There was a time in the 1990s when development practitioners, former leftist revolutionaries, activists, and academics reified civil society, notes Christopher Sabatini, PhD, the editor of www.LatinAmericaGoesGlobal.org and an adjunct professor at Columbia University’s School of International and Public Affairs (SIPA).
There was nothing it couldn’t do, from mobilizing citizens’ participation to energizing political parties to building civic culture to leveraging state reform. And foundation and development assistance followed, fostering and sustaining human rights organizations, election monitoring groups, women’s organizations, and journalists’ networks, adds Sabatini, a former Latin America program director at the National Endowment for Democracy:
Global organizations and scholars like the International Center for Not-for-Profit Law (ICNL) and Tom Carothers at the Carnegie Endowment for International Peace have carefully documented the rise of anti-NGO regulations in places like Russia, China, Egypt, and Belarus. All of those are sad, but, to be honest, somewhat expected given the infamously autocratic nature of the governments and, in cases like Russia and Egypt, their imperfect, fragile early democratic experiments. More surprising has been the clampdown in Latin America, often with lessons and examples taken from outside the hemisphere.
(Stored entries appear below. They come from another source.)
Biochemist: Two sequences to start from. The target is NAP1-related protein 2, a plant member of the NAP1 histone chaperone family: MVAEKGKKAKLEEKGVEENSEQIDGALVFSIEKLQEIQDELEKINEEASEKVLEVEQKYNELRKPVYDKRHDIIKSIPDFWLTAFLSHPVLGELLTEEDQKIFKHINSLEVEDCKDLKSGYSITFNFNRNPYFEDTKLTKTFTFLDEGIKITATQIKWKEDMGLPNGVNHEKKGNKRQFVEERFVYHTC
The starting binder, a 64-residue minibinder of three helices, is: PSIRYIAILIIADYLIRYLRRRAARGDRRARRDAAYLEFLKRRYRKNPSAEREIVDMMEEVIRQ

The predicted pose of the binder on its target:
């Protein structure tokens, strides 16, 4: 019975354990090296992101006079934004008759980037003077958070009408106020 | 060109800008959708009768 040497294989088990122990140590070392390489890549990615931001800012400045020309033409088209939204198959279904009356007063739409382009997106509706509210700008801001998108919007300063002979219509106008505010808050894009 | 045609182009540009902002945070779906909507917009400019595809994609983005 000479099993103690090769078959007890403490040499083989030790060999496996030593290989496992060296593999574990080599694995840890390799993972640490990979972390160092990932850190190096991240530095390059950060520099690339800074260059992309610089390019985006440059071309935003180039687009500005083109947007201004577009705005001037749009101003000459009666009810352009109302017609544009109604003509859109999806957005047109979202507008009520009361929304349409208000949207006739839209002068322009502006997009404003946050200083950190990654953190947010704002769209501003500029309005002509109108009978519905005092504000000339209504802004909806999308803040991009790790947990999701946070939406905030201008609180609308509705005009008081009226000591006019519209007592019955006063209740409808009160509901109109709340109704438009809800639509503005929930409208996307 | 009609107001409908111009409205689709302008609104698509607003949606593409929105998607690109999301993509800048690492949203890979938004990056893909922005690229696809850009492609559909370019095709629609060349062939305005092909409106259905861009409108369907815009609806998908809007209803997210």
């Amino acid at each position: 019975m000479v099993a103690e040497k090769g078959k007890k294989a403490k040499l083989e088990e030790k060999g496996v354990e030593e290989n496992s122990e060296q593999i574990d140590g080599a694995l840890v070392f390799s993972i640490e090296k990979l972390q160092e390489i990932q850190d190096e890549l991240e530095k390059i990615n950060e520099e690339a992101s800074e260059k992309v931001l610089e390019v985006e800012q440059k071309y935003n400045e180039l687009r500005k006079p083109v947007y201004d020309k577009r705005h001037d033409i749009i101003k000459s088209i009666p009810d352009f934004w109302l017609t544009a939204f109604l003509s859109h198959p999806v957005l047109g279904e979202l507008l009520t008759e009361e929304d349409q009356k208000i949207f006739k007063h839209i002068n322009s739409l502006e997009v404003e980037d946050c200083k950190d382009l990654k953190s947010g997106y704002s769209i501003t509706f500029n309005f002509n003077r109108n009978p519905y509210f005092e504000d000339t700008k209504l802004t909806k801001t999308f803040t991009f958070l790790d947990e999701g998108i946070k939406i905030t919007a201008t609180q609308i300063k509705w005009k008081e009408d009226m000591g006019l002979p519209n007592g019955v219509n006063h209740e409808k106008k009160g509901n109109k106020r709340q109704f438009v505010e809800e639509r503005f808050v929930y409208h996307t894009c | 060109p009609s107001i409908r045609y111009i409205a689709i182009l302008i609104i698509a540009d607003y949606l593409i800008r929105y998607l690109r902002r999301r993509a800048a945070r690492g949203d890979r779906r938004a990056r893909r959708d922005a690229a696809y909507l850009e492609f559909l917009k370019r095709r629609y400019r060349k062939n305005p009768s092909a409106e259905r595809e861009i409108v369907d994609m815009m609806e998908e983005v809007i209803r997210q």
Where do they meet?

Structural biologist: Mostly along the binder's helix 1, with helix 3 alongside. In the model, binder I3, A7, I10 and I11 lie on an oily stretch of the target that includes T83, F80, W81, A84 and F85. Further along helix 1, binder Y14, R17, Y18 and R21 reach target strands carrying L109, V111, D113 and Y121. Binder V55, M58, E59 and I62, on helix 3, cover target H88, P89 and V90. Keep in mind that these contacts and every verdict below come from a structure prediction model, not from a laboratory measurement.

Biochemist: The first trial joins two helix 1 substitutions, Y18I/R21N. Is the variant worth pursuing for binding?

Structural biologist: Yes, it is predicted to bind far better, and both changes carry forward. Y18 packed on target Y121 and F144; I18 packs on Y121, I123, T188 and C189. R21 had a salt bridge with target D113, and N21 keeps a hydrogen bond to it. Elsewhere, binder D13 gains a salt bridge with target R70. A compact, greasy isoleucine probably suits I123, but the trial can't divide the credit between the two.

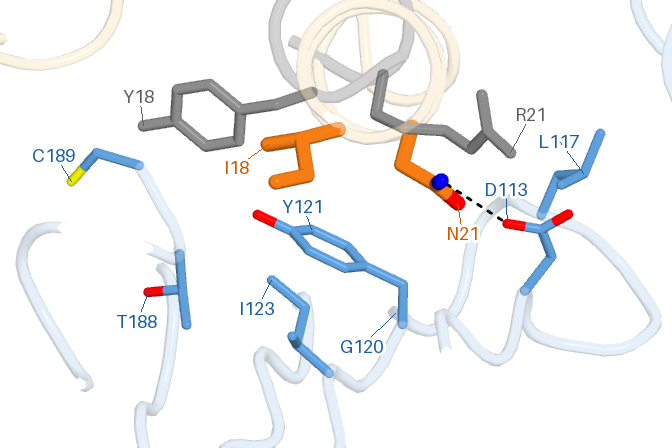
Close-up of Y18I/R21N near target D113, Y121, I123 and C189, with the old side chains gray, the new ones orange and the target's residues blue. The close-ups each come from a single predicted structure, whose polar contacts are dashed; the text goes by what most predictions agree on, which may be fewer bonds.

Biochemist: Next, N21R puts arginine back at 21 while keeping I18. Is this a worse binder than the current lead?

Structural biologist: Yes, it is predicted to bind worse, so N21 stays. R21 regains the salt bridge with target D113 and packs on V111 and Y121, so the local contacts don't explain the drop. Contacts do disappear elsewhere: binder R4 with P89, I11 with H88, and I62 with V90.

According to a report by the World Movement for Democracy and ICNL, these restrictions on civil society and its support include a range of legal barriers.
“While the Journal of Democracy, ICNL, the international civil society network and think tank CIVICUS, and Carothers have written and advocated around the issue of what Carothers calls ‘push back,’ Reaction hasn’t reached the fevered pitch of the civil society-as-magic-bullet rhetoric and activity of years ago,” he notes.